▶ **What you have to do**
Which of the lines below hold "beside"? Please return each one.

━━━━━ Supplied information

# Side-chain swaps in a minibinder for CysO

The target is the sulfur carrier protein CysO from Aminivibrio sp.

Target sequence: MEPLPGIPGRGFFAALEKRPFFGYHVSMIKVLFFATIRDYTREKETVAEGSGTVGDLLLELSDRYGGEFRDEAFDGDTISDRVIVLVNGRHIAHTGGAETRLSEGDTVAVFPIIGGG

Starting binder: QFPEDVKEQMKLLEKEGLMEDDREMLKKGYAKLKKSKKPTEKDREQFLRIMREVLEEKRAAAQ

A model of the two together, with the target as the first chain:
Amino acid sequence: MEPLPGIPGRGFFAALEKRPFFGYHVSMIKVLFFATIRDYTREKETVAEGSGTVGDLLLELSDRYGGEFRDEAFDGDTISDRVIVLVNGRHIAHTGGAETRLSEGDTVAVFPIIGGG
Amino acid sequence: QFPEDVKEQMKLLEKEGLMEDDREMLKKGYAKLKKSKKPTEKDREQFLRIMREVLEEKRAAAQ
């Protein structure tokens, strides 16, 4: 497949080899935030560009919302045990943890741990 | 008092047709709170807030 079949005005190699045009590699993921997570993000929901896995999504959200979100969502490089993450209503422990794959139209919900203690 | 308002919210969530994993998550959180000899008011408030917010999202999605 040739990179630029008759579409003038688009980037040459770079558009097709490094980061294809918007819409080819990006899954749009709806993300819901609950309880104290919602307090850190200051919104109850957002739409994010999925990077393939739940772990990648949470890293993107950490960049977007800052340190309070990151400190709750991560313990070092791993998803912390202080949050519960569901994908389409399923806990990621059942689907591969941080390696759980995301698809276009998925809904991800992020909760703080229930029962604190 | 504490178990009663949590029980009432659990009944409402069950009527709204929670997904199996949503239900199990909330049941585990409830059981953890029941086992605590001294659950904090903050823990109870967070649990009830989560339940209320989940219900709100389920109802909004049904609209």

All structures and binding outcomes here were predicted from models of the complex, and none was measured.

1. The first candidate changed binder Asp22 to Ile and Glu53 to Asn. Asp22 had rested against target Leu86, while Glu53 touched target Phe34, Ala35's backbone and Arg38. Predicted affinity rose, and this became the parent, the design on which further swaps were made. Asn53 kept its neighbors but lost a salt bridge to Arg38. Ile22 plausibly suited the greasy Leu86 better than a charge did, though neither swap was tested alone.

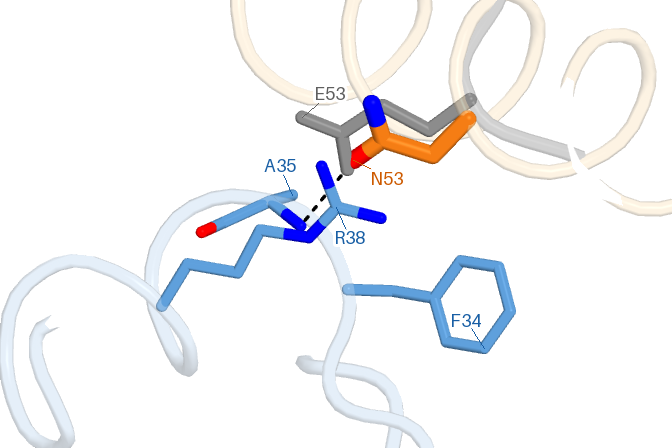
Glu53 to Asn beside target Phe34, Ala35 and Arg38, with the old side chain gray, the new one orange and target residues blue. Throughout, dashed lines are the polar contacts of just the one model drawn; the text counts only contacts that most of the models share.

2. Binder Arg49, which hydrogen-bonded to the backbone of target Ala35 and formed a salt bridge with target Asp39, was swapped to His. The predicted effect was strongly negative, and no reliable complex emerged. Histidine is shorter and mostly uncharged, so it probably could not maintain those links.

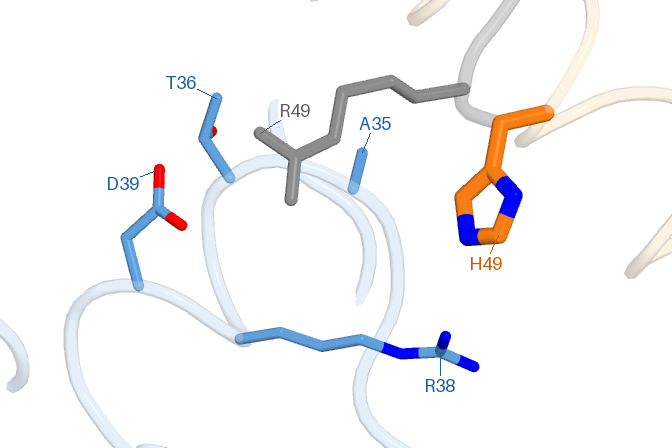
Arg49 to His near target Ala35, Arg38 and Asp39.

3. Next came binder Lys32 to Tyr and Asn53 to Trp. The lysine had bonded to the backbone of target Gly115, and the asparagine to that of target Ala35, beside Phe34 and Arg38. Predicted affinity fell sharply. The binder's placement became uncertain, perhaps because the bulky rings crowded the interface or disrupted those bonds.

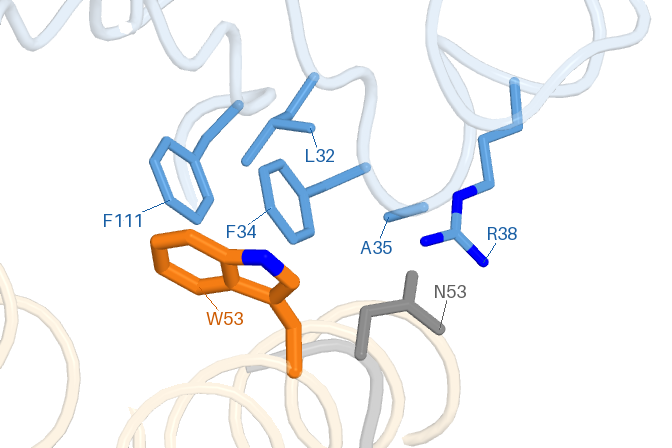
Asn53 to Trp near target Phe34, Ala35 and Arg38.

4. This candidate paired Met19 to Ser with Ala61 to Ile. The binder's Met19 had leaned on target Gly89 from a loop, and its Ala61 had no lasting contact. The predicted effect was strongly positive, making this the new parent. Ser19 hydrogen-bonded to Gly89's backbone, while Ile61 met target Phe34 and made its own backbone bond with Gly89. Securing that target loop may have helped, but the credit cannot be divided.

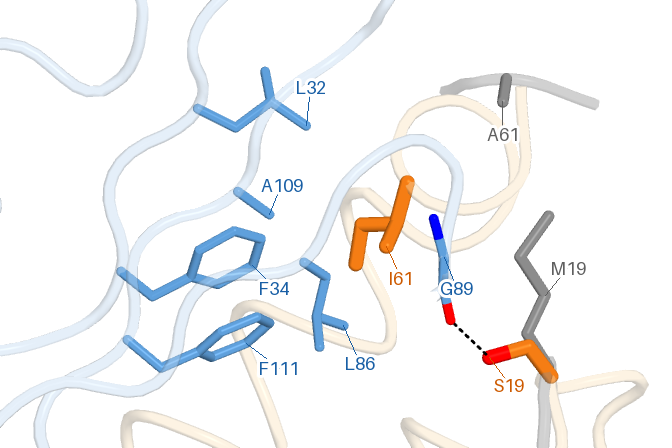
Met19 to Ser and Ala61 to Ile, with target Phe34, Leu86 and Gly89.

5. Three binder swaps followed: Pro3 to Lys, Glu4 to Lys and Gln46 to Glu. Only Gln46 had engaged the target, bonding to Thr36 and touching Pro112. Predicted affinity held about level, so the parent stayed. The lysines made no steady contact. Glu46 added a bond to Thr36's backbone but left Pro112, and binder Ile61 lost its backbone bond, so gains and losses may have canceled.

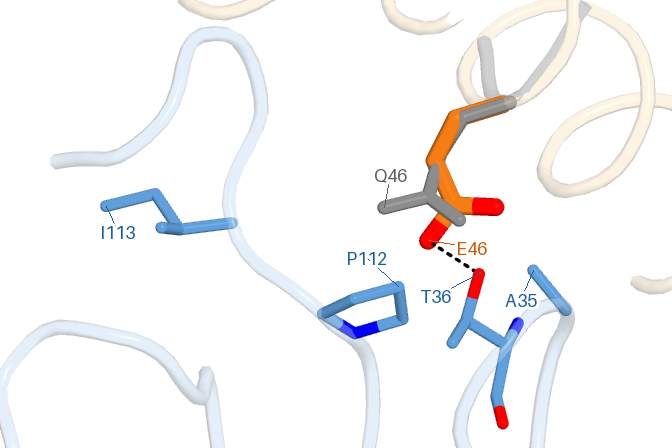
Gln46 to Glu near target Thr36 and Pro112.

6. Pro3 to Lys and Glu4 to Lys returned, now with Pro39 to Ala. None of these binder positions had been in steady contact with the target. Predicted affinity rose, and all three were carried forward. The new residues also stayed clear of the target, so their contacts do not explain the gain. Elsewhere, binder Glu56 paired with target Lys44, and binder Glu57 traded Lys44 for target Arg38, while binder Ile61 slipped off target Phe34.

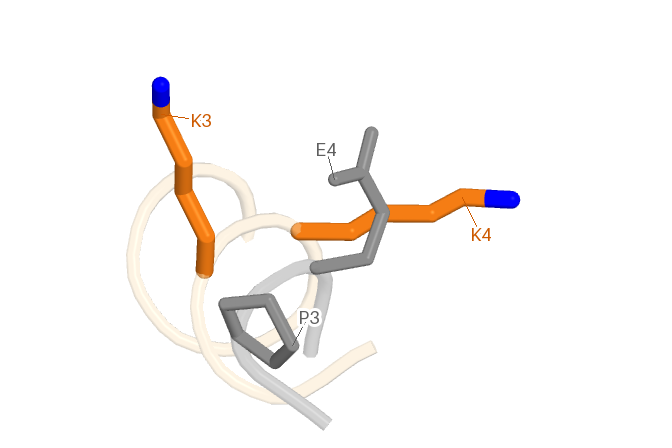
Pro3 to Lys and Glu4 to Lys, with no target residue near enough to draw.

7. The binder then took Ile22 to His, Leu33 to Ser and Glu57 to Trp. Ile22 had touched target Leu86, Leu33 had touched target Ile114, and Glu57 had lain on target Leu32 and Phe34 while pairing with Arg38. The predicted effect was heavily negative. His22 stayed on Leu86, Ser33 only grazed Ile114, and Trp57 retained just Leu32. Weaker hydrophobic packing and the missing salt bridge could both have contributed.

━━━━━━━━━━

▶ **Task response**
Glu53 to Asn beside target Phe34, Ala35 and Arg38, with the old side chain gray, the new one orange and target residues blue. Throughout, dashed lines are the polar contacts of just the one model drawn; the text counts only contacts that most of the models share.
3. Next came binder Lys32 to Tyr and Asn53 to Trp. The lysine had bonded to the backbone of target Gly115, and the asparagine to that of target Ala35, beside Phe34 and Arg38. Predicted affinity fell sharply. The binder's placement became uncertain, perhaps because the bulky rings crowded the interface or disrupted those bonds.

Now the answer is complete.